Argued December 7, 1999 Decided May 22, 2000
- Full case name: Alexis Geier, et al., petitioners v. American Honda Motor Company, Inc., et al.
- Citations: 529 U.S. 861 (more) 120 S. Ct. 1913; 146 L. Ed. 2d 914; 2000 U.S. LEXIS 3425; 68 U.S.L.W. 4425; CCH Prod. Liab. Rep. ¶ 15,795; 2000 Cal. Daily Op. Service 5277; 2000 Daily Journal DAR 5277; 2000 Colo. J. C.A.R. 2826; 13 Fla. L. Weekly Fed. S 344

Case history
- Prior: Dismissed, (D.D.C. 1997); affirmed, 166 F.3d 1236 (D.C. Cir. 1999); cert. granted, 527 U.S. 1063 (1999).

Holding
- The Federal standards for motor vehicle pre-empts tort lawsuits made under stricter state legislations.

Court membership
- Chief Justice William Rehnquist Associate Justices John P. Stevens · Sandra Day O'Connor Antonin Scalia · Anthony Kennedy David Souter · Clarence Thomas Ruth Bader Ginsburg · Stephen Breyer

Case opinions
- Majority: Breyer, joined by Rehnquist, O'Connor, Scalia, and Kennedy
- Dissent: Stevens, joined by Souter, Thomas, Ginsburg

Laws applied
- National Traffic and Motor Vehicle Safety Act

= Geier v. American Honda Motor Co. =

Geier v. American Honda Motor Company, 529 U.S. 861 (2000), was a United States Supreme Court case in which the Court held that a federal automobile safety standard pre-empted a stricter state rule. The Court held that Alexis Geier, who suffered severe injuries in a 1987 Honda Accord, could not sue Honda for failing to install a driver-side airbag – a requirement under District of Columbia tort law but not Federal law – because Federal law pre-empted the District's rule.

==Background==
Alexis Geier suffered severe injuries in a 1987 Honda Accord that did not possess a driver's side airbag. Geier and her family sought damages under the District of Columbia tort law "claiming that American Honda Motor Company was negligent in not equipping the Accord with a driver's side airbag." The District Court ruled in favor of Honda finding that "Geier's claims were expressly pre-empted by the Act." and created a conflict because the safety features of the 1987 Honda Accord were in compliance with Federal Vehicle Safety Standard (FMVSS) 208, under the National Traffic and Motor Vehicle Safety Act of 1966. The United States Court of Appeals for the District of Columbia Circuit affirmed.

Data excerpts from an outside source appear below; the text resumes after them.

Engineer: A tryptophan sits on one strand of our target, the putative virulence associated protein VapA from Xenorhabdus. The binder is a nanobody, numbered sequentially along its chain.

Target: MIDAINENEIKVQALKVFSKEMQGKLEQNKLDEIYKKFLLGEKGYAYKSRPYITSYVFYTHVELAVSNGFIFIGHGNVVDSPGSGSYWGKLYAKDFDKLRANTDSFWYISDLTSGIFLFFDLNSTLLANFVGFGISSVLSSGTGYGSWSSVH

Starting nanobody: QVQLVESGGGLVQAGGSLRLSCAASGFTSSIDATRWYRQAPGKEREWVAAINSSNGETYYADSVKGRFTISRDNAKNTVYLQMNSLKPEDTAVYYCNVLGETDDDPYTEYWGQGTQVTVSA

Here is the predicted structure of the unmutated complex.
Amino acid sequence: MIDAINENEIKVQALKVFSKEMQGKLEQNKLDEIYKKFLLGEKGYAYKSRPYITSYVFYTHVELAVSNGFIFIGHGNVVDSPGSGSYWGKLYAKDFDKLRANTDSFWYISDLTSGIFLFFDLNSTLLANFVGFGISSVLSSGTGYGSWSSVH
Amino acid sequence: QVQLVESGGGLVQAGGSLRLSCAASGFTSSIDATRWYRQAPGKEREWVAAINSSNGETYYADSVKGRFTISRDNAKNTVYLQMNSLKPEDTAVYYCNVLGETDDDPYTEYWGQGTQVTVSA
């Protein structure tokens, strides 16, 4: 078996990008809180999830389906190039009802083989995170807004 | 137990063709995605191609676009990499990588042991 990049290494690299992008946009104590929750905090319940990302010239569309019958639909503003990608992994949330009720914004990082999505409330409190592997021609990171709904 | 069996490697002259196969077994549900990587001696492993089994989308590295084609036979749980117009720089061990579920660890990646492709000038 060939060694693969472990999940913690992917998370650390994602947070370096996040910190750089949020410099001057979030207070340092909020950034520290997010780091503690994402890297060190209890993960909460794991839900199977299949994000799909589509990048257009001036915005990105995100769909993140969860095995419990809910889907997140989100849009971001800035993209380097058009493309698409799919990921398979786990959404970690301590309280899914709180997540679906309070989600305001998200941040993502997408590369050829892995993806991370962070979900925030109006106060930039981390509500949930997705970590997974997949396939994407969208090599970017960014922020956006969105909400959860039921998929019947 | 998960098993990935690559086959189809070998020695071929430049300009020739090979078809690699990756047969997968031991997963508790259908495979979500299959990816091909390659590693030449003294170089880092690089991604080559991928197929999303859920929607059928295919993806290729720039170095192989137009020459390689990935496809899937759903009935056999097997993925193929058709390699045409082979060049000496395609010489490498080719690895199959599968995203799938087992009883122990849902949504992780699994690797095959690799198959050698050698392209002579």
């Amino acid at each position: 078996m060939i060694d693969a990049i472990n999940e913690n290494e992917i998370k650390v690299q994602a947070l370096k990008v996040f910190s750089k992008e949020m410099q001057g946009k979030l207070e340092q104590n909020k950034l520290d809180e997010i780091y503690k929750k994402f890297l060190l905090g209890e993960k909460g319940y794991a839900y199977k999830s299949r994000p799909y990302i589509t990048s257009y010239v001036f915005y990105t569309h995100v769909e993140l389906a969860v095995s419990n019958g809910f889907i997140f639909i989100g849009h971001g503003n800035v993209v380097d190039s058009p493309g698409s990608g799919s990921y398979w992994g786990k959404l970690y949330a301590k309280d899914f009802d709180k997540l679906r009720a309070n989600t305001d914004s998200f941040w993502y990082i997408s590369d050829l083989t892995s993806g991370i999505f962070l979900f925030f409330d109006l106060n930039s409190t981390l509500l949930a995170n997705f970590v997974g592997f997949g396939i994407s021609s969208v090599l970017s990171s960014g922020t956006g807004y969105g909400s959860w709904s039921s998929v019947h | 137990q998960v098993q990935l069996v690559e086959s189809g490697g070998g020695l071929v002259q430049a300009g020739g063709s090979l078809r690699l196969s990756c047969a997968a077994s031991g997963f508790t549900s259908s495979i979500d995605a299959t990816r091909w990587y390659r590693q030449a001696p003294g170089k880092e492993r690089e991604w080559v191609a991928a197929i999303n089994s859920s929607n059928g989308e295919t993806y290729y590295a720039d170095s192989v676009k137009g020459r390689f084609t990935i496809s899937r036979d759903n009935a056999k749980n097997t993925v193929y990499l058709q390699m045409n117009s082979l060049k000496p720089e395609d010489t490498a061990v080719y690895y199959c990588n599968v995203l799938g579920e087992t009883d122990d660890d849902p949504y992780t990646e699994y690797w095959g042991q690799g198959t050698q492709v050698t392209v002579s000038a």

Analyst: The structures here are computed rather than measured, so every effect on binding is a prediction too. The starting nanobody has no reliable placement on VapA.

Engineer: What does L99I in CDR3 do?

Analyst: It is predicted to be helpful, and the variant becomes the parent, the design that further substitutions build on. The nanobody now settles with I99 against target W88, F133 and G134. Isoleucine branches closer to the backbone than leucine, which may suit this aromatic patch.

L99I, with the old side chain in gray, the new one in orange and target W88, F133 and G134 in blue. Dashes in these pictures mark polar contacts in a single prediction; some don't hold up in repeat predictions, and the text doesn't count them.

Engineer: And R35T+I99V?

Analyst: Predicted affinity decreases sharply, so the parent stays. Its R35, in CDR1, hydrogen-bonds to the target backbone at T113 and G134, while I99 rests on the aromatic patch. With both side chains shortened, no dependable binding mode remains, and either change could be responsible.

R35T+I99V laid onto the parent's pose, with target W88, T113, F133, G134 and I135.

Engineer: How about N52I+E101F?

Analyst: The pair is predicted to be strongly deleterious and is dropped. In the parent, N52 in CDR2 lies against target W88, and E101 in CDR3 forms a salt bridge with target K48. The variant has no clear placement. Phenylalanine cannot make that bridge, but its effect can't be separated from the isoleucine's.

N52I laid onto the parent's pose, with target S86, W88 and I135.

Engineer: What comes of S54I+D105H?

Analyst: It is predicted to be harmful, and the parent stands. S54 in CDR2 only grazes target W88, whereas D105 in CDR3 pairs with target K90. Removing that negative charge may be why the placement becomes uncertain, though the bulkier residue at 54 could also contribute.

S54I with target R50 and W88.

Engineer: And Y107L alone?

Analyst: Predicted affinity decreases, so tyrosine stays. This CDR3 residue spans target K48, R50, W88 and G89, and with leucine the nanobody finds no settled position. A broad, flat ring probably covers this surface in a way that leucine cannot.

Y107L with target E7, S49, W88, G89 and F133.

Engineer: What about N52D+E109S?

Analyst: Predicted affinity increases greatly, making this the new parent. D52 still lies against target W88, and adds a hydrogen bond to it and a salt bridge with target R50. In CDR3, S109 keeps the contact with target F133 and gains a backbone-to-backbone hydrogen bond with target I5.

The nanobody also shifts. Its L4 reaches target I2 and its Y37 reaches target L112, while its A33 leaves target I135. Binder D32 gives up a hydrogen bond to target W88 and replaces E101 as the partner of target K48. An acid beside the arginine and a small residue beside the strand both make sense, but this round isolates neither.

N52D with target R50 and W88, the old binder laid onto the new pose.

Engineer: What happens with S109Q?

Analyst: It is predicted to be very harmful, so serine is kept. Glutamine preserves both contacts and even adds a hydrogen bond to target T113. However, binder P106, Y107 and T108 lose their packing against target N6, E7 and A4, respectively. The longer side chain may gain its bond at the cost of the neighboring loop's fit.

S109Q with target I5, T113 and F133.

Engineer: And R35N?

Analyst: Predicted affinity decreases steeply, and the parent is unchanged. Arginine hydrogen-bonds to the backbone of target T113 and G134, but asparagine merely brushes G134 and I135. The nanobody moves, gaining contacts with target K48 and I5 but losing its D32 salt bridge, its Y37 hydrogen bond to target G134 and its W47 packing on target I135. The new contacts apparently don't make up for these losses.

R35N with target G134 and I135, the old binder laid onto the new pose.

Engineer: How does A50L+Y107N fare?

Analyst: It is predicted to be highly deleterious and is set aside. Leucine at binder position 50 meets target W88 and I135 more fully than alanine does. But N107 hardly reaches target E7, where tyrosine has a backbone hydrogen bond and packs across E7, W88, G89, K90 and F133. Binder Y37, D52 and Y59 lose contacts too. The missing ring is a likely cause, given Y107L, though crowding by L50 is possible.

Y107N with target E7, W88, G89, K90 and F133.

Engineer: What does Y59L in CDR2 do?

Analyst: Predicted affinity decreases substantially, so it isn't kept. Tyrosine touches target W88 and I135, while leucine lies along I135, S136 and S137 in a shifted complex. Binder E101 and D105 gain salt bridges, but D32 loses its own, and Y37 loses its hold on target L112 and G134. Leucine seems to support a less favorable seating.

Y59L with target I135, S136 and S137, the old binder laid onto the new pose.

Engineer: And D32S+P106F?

==Decision of the Supreme Court==
Justice Stephen G. Breyer delivered the Court's 5–4 decision, which held: "[Geier's] 'no airbag' lawsuit conflicts with the objectives of FMVSS 208 and is therefore pre-empted by the Act." The dissent challenged the majority's "unprecedented use of inferences from regulatory history and commentary as a basis for implied pre-emption."